Federal Reserve Chairman Jerome Powell indicated on Friday that the central bank is ready to start cutting its key interest rate, possibly as early as next month, in an effort to prevent further erosion in the labor market while continuing to monitor inflation closely.
Powell said that inflation has resumed its downward trajectory following a brief resurgence earlier this year.
“My confidence has grown that inflation is on a sustainable path back to 2 percent,” he said.
For the past year, the Fed has kept its benchmark interest rate within a range of 5.25 to 5.5 percent—the highest in more than two decades—as part of its strategy to elevate borrowing costs across the economy in order to control inflation.

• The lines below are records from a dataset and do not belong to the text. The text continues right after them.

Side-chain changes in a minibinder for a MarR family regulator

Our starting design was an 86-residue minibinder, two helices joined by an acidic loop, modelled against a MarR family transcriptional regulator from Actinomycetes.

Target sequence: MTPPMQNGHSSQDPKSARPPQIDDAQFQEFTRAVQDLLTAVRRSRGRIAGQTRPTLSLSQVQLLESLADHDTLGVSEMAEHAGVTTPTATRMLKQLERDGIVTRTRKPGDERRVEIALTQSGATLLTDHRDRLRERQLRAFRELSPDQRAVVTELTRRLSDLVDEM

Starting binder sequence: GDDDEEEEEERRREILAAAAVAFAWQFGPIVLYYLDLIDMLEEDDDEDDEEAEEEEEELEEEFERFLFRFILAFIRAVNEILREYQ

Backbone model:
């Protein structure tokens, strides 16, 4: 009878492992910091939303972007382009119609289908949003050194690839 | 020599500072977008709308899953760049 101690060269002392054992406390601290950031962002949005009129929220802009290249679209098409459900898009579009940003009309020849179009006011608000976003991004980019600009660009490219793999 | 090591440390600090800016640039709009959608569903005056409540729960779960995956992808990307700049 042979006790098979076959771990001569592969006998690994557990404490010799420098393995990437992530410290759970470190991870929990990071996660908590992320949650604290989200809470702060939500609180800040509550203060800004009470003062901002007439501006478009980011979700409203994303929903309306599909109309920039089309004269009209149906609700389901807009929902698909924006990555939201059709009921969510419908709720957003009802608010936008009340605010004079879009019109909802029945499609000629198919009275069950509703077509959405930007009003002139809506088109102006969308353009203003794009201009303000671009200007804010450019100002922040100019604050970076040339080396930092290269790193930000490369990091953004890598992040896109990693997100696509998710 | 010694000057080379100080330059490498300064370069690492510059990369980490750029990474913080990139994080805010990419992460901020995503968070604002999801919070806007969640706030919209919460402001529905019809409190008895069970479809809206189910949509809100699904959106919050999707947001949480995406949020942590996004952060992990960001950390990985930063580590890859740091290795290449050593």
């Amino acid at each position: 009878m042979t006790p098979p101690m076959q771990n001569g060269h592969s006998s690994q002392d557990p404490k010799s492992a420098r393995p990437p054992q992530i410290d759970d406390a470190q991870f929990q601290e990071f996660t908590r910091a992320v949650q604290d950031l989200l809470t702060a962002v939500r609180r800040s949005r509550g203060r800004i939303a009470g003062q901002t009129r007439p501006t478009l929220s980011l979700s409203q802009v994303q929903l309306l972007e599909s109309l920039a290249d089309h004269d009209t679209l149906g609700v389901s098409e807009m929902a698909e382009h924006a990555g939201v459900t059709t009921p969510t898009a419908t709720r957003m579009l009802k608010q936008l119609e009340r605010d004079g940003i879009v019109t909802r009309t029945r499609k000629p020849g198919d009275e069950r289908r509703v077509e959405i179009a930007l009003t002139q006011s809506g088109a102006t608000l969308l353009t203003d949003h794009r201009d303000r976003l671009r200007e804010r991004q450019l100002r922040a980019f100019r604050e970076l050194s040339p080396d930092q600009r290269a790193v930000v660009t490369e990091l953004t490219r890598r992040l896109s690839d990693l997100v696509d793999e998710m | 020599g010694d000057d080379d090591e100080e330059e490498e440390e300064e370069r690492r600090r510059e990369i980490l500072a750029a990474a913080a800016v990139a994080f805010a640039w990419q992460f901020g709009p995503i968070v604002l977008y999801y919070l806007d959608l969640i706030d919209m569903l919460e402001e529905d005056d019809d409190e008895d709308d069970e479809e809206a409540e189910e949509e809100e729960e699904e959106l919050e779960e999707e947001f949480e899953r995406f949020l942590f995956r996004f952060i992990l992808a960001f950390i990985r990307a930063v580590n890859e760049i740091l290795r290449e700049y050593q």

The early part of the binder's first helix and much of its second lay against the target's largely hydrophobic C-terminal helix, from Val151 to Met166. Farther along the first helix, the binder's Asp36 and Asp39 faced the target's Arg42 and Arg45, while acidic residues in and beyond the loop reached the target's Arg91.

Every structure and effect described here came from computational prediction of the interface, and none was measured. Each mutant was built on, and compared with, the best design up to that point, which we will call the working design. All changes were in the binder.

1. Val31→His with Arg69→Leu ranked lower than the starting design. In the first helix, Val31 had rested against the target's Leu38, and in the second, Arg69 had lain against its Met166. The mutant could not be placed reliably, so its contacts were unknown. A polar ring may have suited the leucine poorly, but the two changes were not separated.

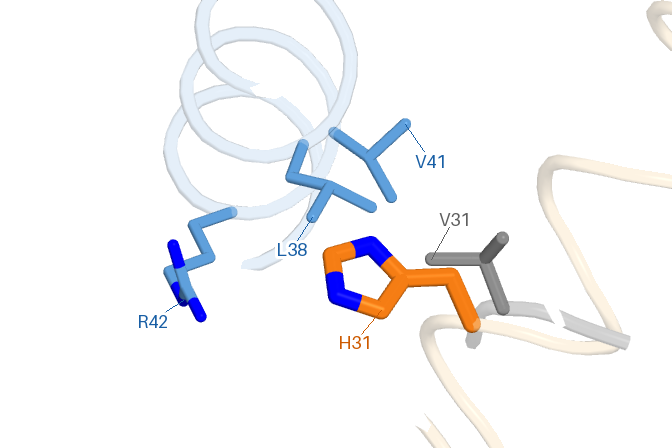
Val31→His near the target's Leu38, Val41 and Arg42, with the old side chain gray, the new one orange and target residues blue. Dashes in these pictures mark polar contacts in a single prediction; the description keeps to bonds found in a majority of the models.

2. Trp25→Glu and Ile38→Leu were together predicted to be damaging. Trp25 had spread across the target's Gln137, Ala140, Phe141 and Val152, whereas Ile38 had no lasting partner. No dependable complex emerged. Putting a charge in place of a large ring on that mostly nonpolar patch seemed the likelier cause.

However, as inflation approaches the Fed’s 2 percent target, signs of stress in the labor market are raising concerns among Fed officials, who fear that sustained high rates could jeopardize economic stability. The July employment report, which showed weaker-than-expected job growth, added to these concerns and rattled financial markets.

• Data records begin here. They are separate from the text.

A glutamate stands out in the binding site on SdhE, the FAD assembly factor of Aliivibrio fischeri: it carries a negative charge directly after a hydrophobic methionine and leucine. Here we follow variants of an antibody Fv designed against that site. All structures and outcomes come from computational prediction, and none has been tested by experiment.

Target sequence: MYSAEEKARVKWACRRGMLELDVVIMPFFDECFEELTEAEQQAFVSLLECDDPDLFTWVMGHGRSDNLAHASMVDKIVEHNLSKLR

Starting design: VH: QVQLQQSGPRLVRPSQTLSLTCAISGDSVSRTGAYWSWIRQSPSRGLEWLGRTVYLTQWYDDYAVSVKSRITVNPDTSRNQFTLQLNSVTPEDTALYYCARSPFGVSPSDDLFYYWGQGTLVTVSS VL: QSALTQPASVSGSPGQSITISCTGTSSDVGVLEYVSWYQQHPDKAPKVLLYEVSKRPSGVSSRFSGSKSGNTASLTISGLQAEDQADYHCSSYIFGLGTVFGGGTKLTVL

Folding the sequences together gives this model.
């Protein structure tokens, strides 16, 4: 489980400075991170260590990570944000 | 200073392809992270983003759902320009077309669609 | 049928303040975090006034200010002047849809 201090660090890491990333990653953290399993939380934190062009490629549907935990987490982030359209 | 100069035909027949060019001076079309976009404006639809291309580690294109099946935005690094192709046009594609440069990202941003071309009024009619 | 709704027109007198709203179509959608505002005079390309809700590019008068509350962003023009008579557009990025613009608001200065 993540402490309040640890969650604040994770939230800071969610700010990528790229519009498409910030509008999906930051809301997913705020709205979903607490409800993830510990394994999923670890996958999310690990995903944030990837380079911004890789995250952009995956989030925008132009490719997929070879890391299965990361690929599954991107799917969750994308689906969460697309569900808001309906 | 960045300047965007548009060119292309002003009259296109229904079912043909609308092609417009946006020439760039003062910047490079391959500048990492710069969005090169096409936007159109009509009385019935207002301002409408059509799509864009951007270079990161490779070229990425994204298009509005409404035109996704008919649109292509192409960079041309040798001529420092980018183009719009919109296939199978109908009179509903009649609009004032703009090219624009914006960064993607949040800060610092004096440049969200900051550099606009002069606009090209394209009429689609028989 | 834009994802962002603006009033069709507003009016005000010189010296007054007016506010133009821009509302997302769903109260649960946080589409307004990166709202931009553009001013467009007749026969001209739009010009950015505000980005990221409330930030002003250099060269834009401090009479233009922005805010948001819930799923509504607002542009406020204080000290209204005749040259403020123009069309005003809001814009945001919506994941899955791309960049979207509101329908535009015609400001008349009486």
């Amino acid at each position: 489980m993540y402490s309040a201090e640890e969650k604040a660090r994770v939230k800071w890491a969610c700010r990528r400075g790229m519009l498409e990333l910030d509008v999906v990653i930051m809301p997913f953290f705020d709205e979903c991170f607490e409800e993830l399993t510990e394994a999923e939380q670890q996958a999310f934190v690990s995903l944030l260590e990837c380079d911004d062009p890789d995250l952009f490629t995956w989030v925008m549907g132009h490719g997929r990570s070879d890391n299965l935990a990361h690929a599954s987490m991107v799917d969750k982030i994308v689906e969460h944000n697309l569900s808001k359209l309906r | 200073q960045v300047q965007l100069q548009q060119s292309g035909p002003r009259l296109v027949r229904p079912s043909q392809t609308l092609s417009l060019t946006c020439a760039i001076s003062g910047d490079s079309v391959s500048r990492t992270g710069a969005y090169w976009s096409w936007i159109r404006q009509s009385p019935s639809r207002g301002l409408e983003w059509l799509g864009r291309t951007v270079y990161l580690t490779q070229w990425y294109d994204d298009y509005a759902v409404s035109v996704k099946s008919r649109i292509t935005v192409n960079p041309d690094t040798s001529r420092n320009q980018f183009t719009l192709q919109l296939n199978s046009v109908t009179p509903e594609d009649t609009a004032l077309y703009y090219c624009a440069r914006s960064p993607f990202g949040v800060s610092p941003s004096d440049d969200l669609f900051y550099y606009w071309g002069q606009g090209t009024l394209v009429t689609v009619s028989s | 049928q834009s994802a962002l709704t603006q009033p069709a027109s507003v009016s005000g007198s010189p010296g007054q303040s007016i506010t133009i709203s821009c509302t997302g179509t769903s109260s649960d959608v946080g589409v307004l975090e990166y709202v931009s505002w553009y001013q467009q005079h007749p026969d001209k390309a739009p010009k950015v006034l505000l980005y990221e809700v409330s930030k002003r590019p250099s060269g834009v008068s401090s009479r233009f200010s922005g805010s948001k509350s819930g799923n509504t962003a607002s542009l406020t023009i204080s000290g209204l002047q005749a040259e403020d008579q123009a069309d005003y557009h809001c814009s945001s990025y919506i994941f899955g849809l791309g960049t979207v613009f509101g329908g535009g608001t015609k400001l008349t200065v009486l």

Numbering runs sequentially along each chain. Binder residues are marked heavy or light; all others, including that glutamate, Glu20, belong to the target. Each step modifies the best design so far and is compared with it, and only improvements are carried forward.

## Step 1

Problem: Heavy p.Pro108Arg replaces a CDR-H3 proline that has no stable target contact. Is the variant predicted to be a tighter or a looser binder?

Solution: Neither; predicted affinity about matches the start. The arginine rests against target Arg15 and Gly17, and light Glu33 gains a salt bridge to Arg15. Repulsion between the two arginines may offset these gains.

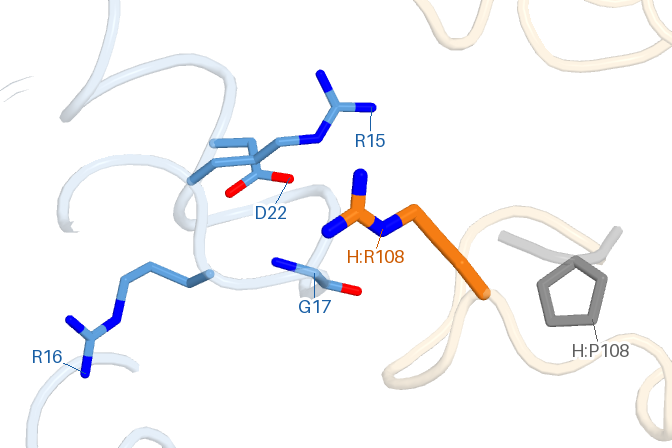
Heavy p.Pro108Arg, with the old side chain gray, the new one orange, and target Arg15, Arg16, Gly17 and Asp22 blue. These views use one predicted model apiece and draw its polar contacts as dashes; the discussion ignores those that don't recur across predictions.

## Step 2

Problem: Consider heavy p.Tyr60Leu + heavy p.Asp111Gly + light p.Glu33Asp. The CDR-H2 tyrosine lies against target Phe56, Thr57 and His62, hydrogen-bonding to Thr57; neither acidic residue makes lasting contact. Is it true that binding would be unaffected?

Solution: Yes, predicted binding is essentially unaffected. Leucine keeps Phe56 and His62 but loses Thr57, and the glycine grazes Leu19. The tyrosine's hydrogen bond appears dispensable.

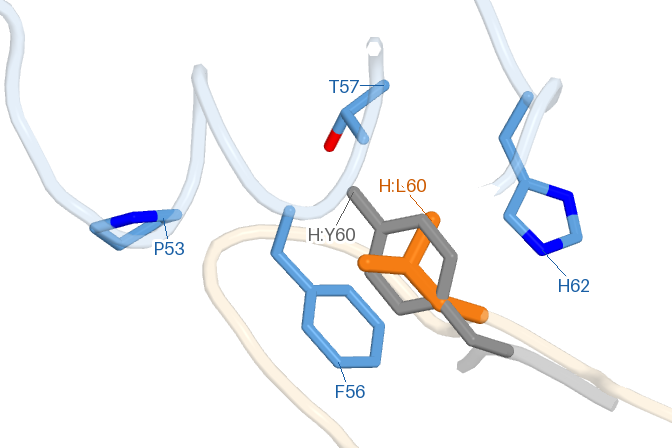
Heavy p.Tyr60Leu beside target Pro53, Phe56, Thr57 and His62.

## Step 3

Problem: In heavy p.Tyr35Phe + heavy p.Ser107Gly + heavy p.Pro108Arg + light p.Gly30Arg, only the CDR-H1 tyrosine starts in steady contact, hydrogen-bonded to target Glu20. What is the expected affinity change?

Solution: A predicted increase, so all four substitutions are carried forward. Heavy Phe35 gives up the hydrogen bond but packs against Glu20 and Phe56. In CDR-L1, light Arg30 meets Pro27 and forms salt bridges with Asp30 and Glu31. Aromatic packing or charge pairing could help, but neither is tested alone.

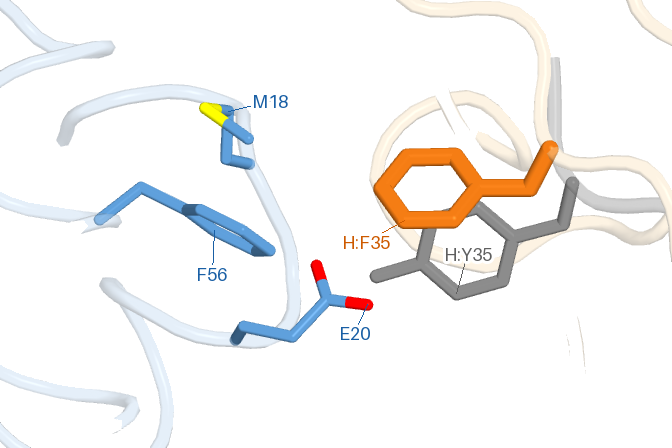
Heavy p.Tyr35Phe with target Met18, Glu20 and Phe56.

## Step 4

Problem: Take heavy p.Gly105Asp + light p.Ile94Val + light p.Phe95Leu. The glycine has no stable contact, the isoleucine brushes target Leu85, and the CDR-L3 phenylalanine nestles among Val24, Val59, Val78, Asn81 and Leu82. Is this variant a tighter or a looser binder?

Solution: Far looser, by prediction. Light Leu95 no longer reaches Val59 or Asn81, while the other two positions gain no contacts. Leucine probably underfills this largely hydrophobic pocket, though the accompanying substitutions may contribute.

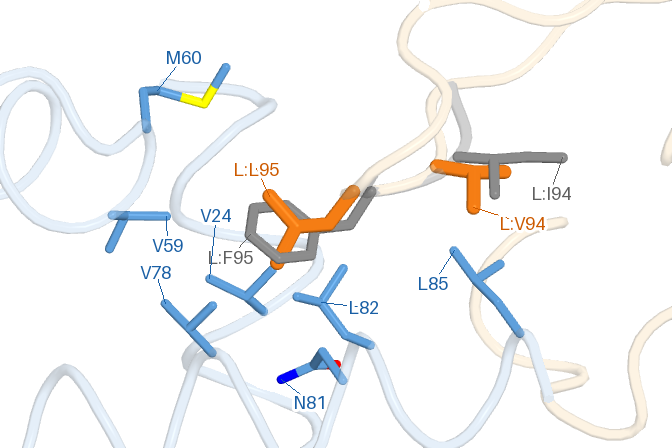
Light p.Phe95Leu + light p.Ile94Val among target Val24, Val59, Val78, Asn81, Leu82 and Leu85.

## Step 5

Furthermore, the Labor Department’s recent revisions to nonfarm payroll estimates revealed that the economy added roughly 818,000 fewer jobs than previously reported, indicating that the labor market may have weakened earlier than initially believed.

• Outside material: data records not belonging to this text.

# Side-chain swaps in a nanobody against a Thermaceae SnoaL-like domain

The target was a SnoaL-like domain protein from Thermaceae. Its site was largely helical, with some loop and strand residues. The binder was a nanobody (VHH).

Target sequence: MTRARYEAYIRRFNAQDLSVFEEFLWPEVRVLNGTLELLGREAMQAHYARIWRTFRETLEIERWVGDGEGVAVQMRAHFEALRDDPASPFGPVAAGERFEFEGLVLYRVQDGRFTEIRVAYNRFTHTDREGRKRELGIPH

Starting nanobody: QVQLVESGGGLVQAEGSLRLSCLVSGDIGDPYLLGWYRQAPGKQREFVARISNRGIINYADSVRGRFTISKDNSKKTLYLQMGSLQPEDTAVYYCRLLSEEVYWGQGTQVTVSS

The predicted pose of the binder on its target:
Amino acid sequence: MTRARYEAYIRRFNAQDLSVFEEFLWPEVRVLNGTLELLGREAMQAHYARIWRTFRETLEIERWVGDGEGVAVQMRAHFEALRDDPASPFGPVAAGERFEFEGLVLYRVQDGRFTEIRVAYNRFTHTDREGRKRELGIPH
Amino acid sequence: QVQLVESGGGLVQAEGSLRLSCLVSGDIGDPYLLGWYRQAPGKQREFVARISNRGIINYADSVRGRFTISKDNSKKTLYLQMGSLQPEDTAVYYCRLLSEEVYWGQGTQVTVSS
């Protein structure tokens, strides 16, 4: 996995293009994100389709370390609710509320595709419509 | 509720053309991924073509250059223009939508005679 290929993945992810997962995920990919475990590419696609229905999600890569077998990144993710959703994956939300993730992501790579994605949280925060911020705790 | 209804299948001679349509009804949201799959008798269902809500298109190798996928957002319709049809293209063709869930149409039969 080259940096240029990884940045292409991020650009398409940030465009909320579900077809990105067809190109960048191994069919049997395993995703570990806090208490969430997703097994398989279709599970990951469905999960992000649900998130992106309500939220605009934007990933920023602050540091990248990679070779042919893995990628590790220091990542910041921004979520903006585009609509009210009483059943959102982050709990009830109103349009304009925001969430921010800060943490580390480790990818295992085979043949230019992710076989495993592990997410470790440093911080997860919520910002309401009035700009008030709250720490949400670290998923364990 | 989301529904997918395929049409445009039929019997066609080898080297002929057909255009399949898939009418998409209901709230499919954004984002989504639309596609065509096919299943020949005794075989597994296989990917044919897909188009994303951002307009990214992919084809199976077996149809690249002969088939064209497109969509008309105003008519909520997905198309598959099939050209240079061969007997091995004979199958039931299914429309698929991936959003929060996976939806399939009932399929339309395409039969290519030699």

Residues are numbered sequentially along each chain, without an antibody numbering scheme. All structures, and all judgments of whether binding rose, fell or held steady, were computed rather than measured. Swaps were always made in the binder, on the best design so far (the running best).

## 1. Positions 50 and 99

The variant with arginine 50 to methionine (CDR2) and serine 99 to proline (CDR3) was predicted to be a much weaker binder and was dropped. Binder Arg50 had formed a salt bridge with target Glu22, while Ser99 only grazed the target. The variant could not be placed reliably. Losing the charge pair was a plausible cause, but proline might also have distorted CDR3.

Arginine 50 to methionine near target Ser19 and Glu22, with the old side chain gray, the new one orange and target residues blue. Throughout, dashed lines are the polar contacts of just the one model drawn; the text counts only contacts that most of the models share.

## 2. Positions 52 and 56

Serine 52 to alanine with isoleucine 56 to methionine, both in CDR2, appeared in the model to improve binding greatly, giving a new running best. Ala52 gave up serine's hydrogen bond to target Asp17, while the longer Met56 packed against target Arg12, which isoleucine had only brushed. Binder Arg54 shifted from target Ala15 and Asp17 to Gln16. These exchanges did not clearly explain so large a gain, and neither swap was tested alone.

“We do not seek or welcome further cooling in labor market conditions,” Powell said, noting that the slowdown in hiring was becoming increasingly evident.
Powell’s speech underscores the Fed’s cautious approach. After initially being slow to respond to the inflationary pressures that arose during the pandemic, the central bank is now keen to avoid another policy misstep as price increases begin to moderate. The success of this strategy will determine whether the economy can achieve a so-called soft landing, where inflation is brought under control without triggering a recession.
“Our objective has been to restore price stability while maintaining a strong labor market, avoiding the sharp increases in unemployment that characterized earlier disinflationary episodes when inflation expectations were less well anchored,” Powell said. “While the task is not complete, we have made a good deal of progress toward that outcome.”
Fed minutes released this week showed that most Fed officials indicated at their July meeting that a rate cut would likely be warranted in September if economic data continued to align with their expectations.
Although inflation remains above the Fed’s target, it has declined significantly from its peak in 2022. The central bank’s preferred inflation gauge, the personal consumption expenditures price index, rose 2.5 percent in June compared with a year earlier.
Consumers and businesses grappling with high borrowing costs for mortgages, auto loans, and other credit are likely to welcome Powell’s comments. Investors are widely anticipating a quarter-point rate cut at the Fed’s next policy meeting on September 17-18.
Although many progressives have called on the Fed to cut, Powell’s words may not be all that welcome by Kamala Harris and Democrats because they emphasized the risk of further weakening of the labor market.
Nonetheless, significant uncertainties remain regarding the Fed’s path forward. Another weak jobs report could prompt a larger-than-expected 50 basis point rate cut in September. Additionally, there is ongoing debate about the pace and size of subsequent rate cuts in the months ahead. Some analysts expect that the Fed will cut at the November and December meetings (there is no October meeting), while others believe the Fed will move at a more measured pace, perhaps cutting every other meeting to see how the economy adjusts to lower rates.
Powell did not provide any clarity on the Fed’s plans beyond the September meeting.